(ACTION ITEM) Within the listing below, please copy exactly the lines between the line holding "# Design review" and the line holding "The target was a", inclusive.

(EXTRACTED MATERIAL)
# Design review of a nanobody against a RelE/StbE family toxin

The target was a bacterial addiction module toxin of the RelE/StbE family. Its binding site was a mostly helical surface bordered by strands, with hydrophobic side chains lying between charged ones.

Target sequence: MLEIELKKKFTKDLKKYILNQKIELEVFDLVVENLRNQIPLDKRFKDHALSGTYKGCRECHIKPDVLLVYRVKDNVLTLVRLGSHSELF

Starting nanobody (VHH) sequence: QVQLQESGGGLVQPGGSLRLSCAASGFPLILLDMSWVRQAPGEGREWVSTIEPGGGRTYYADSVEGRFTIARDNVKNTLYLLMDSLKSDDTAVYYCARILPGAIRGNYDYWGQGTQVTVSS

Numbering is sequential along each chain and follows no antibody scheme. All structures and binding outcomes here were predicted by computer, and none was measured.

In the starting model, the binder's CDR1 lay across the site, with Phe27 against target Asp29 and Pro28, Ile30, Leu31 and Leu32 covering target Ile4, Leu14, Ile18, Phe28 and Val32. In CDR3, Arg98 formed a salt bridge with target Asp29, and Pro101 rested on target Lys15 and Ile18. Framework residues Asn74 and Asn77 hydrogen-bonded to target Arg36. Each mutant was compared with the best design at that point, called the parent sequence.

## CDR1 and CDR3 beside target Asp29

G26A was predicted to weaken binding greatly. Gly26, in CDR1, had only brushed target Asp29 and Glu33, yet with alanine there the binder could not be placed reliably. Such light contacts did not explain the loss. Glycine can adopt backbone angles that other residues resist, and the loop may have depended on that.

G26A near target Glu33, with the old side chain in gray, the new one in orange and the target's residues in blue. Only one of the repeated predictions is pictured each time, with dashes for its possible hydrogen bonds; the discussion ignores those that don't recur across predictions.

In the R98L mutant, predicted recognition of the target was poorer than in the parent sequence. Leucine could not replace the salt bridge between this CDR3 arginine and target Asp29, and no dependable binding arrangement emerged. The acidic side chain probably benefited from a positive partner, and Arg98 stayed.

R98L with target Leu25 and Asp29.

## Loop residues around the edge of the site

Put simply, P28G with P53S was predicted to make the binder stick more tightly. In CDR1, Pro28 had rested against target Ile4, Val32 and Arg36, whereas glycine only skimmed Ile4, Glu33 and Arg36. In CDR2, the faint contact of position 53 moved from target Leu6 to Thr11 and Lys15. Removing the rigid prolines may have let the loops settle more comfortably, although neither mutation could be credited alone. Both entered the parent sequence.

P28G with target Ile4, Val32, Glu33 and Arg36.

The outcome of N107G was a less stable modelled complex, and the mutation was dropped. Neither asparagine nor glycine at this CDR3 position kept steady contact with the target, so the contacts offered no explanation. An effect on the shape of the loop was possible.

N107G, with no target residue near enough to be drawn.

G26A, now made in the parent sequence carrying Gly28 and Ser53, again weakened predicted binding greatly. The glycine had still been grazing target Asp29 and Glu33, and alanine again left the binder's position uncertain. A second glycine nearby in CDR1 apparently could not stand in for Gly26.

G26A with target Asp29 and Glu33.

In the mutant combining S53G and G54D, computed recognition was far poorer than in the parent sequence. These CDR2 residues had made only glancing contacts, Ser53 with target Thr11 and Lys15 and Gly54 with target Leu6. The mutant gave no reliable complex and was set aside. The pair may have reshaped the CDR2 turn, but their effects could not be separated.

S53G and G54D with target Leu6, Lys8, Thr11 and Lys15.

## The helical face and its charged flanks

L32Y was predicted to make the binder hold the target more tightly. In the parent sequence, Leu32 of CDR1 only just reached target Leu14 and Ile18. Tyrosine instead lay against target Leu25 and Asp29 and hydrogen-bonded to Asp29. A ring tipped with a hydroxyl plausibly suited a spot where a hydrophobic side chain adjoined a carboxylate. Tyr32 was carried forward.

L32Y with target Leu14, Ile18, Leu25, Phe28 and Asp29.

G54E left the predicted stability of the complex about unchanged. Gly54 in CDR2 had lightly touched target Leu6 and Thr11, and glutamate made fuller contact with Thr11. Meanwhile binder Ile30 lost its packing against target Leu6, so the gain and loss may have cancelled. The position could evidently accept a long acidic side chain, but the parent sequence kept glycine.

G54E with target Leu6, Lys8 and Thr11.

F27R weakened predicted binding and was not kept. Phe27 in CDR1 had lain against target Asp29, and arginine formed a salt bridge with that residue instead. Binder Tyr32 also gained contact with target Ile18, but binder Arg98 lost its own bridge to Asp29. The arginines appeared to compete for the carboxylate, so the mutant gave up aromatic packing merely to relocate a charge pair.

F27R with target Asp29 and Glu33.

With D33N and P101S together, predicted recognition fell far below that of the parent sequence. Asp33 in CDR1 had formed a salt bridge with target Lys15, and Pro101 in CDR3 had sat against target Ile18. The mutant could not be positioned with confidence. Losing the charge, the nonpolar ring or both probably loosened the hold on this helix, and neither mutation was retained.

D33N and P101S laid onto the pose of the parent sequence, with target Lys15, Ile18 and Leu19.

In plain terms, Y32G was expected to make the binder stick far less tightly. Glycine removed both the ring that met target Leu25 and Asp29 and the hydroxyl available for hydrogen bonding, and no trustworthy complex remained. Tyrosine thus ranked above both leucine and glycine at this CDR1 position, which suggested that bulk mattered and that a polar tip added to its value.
==
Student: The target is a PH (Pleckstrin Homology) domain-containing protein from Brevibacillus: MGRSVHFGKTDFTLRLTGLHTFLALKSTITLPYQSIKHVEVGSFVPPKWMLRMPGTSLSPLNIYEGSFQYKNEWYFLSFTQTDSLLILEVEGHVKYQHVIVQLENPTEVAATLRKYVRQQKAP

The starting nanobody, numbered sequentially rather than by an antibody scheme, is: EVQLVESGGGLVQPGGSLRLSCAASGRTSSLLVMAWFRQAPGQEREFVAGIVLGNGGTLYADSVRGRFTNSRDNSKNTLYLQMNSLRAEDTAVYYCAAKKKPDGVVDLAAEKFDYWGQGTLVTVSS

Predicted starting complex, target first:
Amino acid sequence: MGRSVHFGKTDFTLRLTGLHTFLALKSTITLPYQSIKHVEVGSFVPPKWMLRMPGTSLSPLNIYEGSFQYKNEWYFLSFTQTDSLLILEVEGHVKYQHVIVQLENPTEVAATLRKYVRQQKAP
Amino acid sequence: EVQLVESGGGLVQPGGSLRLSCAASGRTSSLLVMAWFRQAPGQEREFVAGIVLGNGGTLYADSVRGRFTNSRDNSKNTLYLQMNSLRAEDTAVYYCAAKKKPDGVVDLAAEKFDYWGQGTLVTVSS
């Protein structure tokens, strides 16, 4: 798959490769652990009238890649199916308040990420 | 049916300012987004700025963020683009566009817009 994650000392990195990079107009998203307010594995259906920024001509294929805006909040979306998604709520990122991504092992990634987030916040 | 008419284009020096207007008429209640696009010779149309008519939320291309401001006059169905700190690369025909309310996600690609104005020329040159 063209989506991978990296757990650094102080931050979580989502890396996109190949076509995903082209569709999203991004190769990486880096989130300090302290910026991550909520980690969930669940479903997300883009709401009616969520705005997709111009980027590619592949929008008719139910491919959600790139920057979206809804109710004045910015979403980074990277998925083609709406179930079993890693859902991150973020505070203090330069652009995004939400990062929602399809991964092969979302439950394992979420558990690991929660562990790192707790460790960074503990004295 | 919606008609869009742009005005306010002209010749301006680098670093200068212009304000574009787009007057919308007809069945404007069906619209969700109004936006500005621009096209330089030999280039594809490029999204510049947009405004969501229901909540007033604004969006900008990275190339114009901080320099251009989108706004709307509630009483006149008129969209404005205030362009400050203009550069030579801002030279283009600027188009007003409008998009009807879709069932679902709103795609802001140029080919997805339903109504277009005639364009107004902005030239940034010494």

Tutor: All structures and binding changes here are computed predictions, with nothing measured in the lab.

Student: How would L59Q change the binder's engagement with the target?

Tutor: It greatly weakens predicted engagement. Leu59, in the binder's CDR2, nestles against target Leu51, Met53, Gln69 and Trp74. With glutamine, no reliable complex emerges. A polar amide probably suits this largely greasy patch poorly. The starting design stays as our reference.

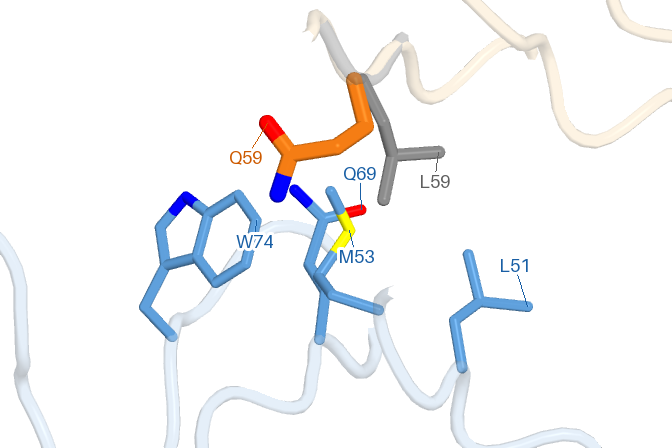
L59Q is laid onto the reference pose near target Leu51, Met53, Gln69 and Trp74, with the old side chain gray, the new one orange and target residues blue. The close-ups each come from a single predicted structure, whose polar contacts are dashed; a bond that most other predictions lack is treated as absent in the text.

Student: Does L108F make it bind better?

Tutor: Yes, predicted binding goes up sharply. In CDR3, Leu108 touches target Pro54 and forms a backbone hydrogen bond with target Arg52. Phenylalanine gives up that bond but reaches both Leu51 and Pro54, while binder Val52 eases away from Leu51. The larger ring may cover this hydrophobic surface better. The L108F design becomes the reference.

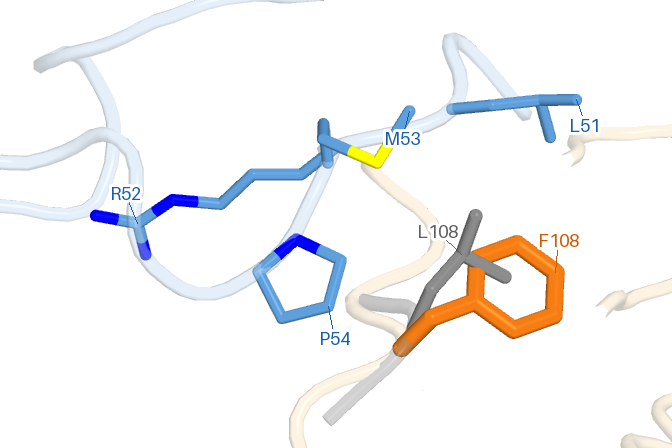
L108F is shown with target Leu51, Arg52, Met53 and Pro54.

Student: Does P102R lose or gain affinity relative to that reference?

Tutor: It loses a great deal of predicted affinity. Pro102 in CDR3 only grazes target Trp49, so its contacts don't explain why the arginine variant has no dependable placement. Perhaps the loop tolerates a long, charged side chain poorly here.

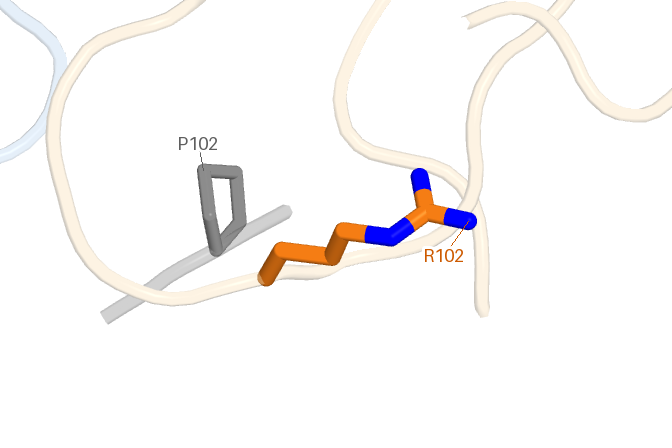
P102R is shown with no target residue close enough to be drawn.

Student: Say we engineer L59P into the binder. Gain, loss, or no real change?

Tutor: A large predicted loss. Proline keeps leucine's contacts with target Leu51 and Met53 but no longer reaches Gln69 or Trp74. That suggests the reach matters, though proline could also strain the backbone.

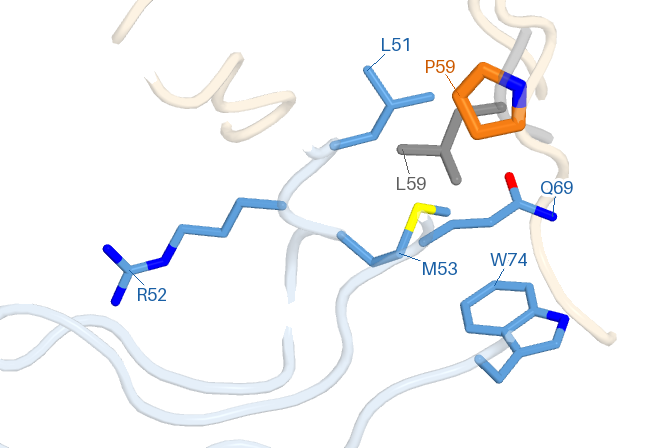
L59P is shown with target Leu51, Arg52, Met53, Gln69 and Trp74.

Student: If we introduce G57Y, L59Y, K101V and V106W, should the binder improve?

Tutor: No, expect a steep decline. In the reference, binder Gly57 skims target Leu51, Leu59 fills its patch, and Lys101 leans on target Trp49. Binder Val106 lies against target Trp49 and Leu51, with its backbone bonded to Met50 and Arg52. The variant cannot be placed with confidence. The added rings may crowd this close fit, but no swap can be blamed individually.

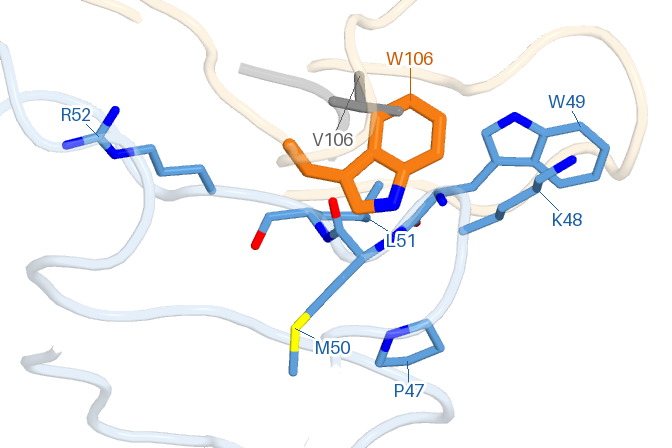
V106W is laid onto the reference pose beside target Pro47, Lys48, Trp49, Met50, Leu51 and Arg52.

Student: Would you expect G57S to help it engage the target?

(SOLUTION TO THE EXERCISE)
# Design review of a nanobody against a RelE/StbE family toxin

The target was a bacterial addiction module toxin of the RelE/StbE family. Its binding site was a mostly helical surface bordered by strands, with hydrophobic side chains lying between charged ones.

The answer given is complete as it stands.